One wonders what percentage of this is already being used merely to scam people. For example in catfishing schemes. Or just disinformation at scale. Chatbots lie so much, I’ve been suspecting for some time that dishonest activities are the most attractive use for them.

Cats in Wonderland – the Uncanny Valley of lying AIs – It’s just a huge coincidence that AI chatbot services are very much like a lot of other tech products. CHLOE HUMBERT MAY 29, 2023 People looking to produce reliable output are not really going to be readily spending money on a service that needs to be endlessly fact-checked. But an AI that’s good at producing persuasive false information is going to be a service that’s very attractive to the people pushing disinfo campaigns. There’s plenty of money being splashed around to wage cognitive warfare globally. So who will these AI companies wind up catering to? We know social media companies are doing lucrative business with disinformation campaigns.

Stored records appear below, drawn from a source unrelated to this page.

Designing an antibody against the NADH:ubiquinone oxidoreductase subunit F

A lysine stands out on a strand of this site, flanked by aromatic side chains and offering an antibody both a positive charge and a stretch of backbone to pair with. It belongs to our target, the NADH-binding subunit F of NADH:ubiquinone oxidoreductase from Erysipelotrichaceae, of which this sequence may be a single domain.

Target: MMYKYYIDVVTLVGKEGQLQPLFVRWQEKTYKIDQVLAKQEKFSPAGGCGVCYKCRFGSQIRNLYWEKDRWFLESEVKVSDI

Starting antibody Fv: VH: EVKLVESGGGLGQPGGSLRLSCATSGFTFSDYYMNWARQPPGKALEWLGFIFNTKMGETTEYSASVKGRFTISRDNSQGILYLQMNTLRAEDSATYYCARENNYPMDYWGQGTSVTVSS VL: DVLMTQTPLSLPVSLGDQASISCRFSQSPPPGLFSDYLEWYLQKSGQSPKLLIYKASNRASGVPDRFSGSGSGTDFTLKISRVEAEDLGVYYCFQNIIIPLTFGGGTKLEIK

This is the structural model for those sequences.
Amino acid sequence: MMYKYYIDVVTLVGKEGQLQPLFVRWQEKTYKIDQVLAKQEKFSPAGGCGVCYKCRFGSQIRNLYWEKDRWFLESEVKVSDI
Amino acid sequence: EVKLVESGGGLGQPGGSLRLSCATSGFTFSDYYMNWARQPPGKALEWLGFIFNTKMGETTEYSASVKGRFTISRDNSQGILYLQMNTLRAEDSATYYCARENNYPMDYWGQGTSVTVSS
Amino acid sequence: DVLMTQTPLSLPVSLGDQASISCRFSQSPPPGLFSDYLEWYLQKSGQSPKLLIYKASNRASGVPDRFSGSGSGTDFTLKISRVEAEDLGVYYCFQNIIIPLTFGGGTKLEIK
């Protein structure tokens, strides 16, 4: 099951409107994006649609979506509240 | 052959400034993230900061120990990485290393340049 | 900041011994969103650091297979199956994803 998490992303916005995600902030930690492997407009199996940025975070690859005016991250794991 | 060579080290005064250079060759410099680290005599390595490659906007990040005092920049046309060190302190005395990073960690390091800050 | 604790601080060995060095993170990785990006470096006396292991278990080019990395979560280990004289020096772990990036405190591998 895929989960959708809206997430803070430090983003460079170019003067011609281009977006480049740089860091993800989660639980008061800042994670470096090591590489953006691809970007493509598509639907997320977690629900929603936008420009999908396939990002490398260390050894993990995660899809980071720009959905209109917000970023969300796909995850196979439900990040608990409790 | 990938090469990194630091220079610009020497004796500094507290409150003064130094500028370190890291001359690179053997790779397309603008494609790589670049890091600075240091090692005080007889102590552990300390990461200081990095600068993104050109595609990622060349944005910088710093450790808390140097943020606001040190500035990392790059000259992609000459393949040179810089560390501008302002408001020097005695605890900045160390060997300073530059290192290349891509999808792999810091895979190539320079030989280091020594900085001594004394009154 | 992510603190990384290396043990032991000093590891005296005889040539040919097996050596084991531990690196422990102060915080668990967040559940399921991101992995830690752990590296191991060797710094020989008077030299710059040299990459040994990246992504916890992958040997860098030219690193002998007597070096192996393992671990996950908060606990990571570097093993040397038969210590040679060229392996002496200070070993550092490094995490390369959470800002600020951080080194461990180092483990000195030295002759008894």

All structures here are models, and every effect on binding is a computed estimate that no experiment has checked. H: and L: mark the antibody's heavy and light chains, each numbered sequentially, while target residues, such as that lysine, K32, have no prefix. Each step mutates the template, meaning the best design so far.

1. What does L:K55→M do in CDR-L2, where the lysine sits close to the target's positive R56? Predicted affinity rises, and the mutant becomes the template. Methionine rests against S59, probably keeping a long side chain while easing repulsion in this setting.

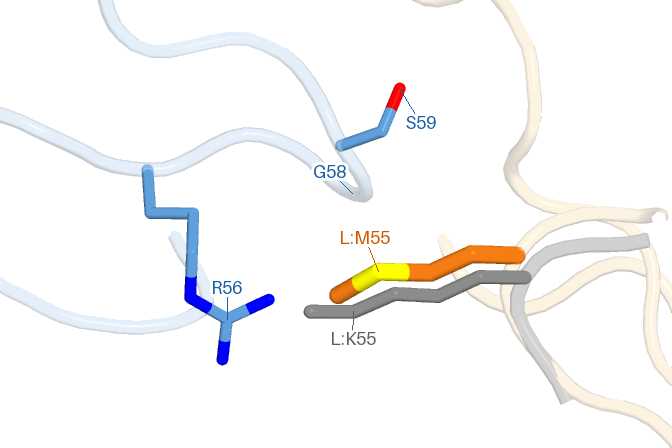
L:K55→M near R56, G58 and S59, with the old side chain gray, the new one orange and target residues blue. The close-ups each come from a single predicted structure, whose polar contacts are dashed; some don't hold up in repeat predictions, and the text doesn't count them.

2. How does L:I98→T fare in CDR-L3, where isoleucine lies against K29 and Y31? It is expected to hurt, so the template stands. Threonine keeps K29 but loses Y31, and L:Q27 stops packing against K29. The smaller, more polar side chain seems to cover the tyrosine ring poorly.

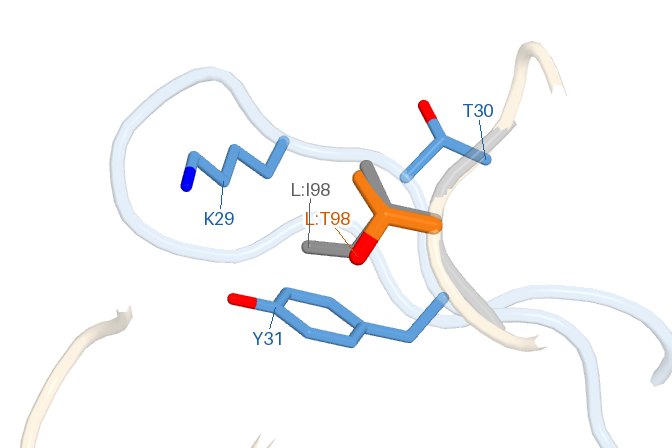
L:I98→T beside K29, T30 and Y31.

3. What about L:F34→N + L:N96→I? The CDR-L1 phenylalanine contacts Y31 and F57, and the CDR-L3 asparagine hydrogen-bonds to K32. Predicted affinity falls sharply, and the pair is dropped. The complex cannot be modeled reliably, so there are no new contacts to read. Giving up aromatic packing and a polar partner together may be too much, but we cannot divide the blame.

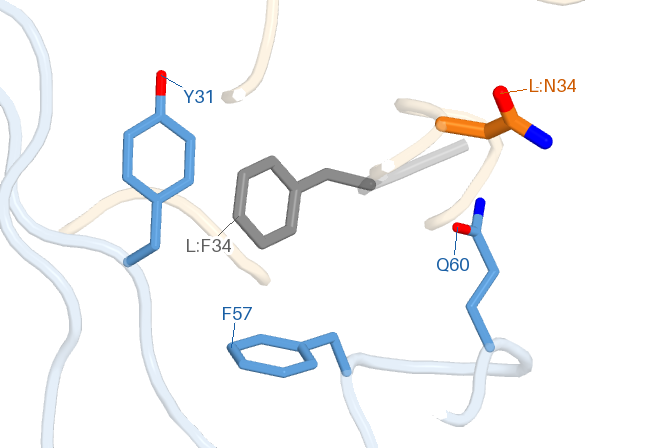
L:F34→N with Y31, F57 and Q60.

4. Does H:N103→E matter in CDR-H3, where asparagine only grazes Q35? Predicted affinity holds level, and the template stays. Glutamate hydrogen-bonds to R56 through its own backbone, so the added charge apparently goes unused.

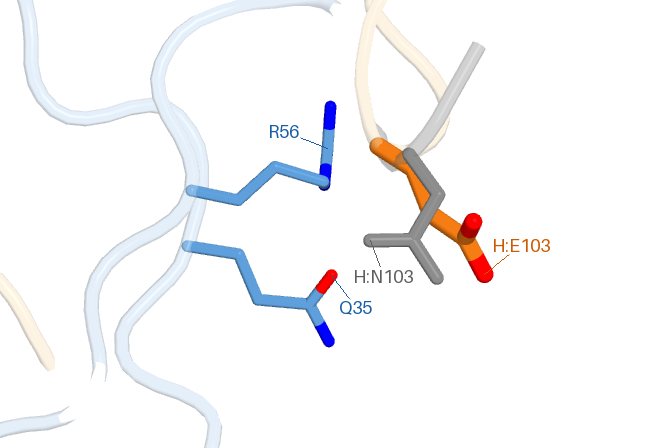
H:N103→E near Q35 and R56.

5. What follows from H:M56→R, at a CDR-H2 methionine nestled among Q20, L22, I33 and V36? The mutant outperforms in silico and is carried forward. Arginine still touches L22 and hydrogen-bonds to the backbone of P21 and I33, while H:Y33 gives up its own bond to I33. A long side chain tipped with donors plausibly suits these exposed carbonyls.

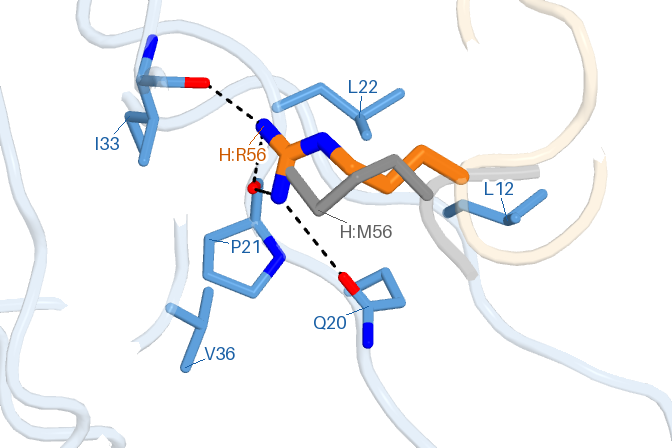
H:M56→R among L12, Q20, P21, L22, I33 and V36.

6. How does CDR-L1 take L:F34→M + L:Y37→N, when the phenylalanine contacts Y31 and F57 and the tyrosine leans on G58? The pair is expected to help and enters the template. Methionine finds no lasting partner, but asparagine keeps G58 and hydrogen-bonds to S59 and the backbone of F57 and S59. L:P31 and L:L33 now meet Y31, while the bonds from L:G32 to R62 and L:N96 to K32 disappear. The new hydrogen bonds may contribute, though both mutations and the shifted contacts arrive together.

I really don’t want to pay for this.

AI’s Insatiable Needs Wreak Havoc on Power Systems Big Take – JUN 24, 2024 AI data centers are huge energy black holes, consuming as much energy as 30,000 homes – and their rapid growth is straining global grids. The numbers are astonishing: Sweden could see power demand from data centers roughly double over the course of this decade. In the UK, AI is expected to suck up 500% more energy over the next decade. And in the US, data centers are projected to use 8% of total power by 2030, up from 3% in 2022.

For something nobody wants except a few, that will trick some and harm many.

Daily Mail – Residents of small Pennsylvania town are being driven mad by huge BITCOIN MINE whose two large cooling towers vibrate and hum more loudly than a waterfall By Dominic Yeatman For Dailymail.Com Published: 14:40 EDT, 13 December 2023 ‘I have a little pond in front of my house where I used to sit and have my coffee at,’ he added. ‘I can’t even enjoy that because I can’t even hear the water over the Bitcoin. It is louder than the waterfall.’ Talen Energy won over locals with promises of hundreds of news jobs and an economic boom in the township of 6,000 when they announced plans for the operation last year. ‘Amazon, Google, all those cloud computing applications, those are the potential clients, customers that we will have in the data center buildings,’ said Dustin Wertheimer, VP and Division CFO Talen Cumulus and Susquehanna Data Center. ‘On the coin mining side, there will be computers again located in those buildings and those computers will run computations that will trigger and generate the issuance of coins.’ The controversial cryptocurrency has been in the news again after a wild ride since the start of December. A rally last week saw it rise above $44,000 to reach its highest level in almost two years – then on Sunday it lost 6.5 percent of its value in just 20 minutes and dipped below $41,000. Global bank Standard Chartered thinks bitcoin could surpass $100,000 before the end of 2024 – yet well-known JP Morgan boss Jamie Dimon said last week that US lawmakers should ‘close it down’. The first 1,500 Bitcoins out of Salem Township were sold for $37.6 million after the 180 megawatt mine was plugged in this summer, but that was little consolation to residents at an angry town hall meeting on Tuesday.


I’ve written to my representatives to say that I want regulation of “testimonial” ads and disclosures online, both for humans, and any chatbots. This is common sense.

I’ve also written my representatives about wanting regulation to stop the squandering of power resources on bullshit lying chatbots most people don’t even want.